Novak Djokovic: After watching his uninspired display against Andy Roddick in Cincinnati, it’s hard to put the slimmer Serb among the favorites at the US Open. But I have to give credit where credit is due, and Novak usually manages to beat the guys he should and end up deep in Slams even when we don’t think he’s playing well.
And the US Open has been Djokovic’s most consistent Slam having reached at least the semifinals their the last three years. So I wouldn’t be surprised to see him back in the last four again, but I just don’t get the sense that he wants it bad enough to win the whole thing.
David Nalbandian: I’ll go out on a limb and put him among the favorites based solely on that incredible stretch of tennis he played mid-summer. It’s too bad that almost as expected Nalbandian’s level dropped off at the bigger events in Toronto and Cincinnati. But if he can get a good draw (avoid a Top 4 seed in the third round) and play his way in, I think he can reignite the fuse and make a serious run.
Like Murray though, I do wonder if mentally he could actually win the darn thing if the opportunity presented itself on that final Sunday.
Tomas Berdych: Big serve, big groundstrokes and a fast court should all aid the Czech big man. And he’s now got match experience reaching the Wimbledon finals and the French semifinals, but can continue the trend and go one round further?
What worries me about Berdych is a letdown. An outer court loss to some guy ranked outside the Top 50. I still fear he’s capable of such a loss.
And what happens should he face an American like Fish or Roddick in a night match with a hostile, vocal crowd against him? Does he have the mental makeup to handle those occasions? I remain skeptical.
Andy Roddick: After a post-Miami slump, Roddick showed some signs of life in Cincinnati last week. But you have to wonder how his energy-sapping mono will affect him in a best-of-five set format.
If he’s fit and if he gets the right draw in a favorable quarterfinal bracket – Djokovic, Soderling, Dayvdenko – I think he’s got a good chance to get the last eight and beyond. At the very least, his experience and steady play should win him some matches.

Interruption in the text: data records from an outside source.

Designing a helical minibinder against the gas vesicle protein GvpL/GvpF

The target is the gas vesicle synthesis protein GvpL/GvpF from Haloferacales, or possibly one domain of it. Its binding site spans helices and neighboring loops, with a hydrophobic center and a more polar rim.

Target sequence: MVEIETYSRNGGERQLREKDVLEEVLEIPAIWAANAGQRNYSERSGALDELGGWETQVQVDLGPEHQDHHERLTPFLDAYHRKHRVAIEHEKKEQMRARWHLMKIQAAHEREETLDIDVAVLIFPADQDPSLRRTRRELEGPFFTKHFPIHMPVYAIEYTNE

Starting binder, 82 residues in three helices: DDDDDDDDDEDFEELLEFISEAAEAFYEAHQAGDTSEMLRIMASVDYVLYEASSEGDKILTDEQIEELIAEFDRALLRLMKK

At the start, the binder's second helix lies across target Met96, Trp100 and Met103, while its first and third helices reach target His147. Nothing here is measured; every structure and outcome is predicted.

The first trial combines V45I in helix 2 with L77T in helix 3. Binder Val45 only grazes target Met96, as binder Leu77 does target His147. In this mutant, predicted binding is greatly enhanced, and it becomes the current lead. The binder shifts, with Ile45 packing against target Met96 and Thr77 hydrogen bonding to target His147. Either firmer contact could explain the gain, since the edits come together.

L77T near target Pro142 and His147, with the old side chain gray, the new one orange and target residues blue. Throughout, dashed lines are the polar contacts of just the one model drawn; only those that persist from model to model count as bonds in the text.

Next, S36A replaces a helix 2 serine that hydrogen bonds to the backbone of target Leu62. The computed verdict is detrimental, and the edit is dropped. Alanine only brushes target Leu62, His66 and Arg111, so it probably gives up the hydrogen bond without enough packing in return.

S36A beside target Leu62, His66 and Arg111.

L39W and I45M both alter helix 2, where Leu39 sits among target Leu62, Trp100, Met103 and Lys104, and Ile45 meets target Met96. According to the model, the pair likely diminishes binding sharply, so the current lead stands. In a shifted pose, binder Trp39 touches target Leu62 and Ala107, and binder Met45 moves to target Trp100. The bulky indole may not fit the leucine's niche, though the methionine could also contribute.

Mardy Fish: You have to love the way Mardy has played this summer. And unless he’s burned out from all the tennis, I expect him to at least get to the 16s in New York. But as I said, winning big matches in Masters events is much different than winning them at a Slam. Still, Mardy is a veteran now and I think he’ll build off his summer success with a good showing at the Open and maybe even a semifinal appearance.
Robin Soderling: Does anyone want to play this guy? I doubt it. The dangerous Swede has the game and the attitude to beat anyone, anywhere at anytime. But for some reason outdoor hardcourts have never been the strongest of surfaces and he’s still susceptible to the occasion off day.
The Top Fielders
Marcos Baghdatis: Marcos has nicely turned his game around this year and he always seems to play well in big matches at the Slams. I don’t think he’s back at the level where he was in 2006, but let’s hope he can keep his improving his form.

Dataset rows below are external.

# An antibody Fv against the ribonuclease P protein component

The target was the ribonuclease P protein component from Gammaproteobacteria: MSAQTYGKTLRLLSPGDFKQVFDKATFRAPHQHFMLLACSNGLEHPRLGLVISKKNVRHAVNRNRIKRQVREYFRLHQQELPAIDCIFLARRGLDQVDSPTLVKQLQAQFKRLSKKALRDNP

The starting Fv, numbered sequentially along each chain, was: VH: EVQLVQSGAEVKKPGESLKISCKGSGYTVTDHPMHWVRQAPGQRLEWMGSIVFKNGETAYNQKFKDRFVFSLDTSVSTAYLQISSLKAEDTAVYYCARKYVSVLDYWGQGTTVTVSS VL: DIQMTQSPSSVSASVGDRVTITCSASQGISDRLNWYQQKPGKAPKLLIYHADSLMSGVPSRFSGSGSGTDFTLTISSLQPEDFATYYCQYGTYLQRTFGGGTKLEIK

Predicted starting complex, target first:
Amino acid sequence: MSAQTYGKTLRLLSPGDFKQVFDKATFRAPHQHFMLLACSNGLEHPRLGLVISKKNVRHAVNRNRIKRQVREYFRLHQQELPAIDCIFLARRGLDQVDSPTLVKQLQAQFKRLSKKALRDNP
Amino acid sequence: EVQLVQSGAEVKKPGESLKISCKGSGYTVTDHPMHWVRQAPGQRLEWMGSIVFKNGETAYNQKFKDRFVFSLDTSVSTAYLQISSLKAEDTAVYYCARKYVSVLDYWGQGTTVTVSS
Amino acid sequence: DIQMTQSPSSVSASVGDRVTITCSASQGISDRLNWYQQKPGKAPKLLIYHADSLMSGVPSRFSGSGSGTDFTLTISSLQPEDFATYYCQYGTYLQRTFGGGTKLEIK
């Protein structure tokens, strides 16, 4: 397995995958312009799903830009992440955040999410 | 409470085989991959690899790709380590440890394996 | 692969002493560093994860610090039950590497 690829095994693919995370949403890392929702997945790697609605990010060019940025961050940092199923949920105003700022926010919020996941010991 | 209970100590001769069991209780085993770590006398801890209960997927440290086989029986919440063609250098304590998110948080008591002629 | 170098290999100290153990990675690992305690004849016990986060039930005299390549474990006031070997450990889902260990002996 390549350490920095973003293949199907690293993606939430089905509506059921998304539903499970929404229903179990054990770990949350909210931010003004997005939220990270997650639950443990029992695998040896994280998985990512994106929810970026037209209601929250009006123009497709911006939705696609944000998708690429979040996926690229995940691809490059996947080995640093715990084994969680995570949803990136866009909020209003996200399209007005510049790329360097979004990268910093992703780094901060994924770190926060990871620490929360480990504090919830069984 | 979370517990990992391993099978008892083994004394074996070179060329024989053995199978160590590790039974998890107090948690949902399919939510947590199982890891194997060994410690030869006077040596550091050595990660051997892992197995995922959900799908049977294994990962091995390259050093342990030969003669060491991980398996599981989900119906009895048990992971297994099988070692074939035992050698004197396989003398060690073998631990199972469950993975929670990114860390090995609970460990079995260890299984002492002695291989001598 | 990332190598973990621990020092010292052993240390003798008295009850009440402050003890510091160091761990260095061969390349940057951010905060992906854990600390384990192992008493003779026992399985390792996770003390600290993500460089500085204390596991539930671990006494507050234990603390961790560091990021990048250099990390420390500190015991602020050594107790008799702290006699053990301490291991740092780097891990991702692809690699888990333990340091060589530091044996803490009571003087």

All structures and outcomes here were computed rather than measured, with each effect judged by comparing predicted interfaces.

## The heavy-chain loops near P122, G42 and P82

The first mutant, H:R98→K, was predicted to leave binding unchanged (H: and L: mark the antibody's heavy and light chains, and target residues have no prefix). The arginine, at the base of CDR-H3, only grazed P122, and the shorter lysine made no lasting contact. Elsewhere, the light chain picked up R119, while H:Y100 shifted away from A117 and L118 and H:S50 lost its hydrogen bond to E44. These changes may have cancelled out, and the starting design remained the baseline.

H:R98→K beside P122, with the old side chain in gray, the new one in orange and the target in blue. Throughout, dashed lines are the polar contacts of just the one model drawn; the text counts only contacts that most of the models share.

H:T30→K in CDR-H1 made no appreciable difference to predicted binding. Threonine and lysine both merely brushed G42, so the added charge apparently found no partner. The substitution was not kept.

Fernando Verdasco: Has he overplayed? Probably. Does he have the game to make an impact at the US Open? Absolutely. When picking Fernando it’s usually hit and miss, often literally.
Sam Querrey: Sam has a game tailor made from Flushing, but he just hasn’t come up with the results at the Open or really at any Slam. Could this finally be the big breakthrough or did he again peak too early?
Marin Cilic: Cilic started out of the blocks this year about as well as anyone reaching his first Slam semifinal in Australia. But the Croatian has been on ice since. A quarterfinalist a year ago when he hammered Murray, he’s capable to get back in gear and salvage his season in New York.
Other guys who I think could make some waves are Feliciano Lopez, Ernests Gulbis, Lleyton Hewitt and Taylor Dent.
In the end, though, I think the title will be won by someone in the Top 4. Will it be Rafa? The draw will tell us more.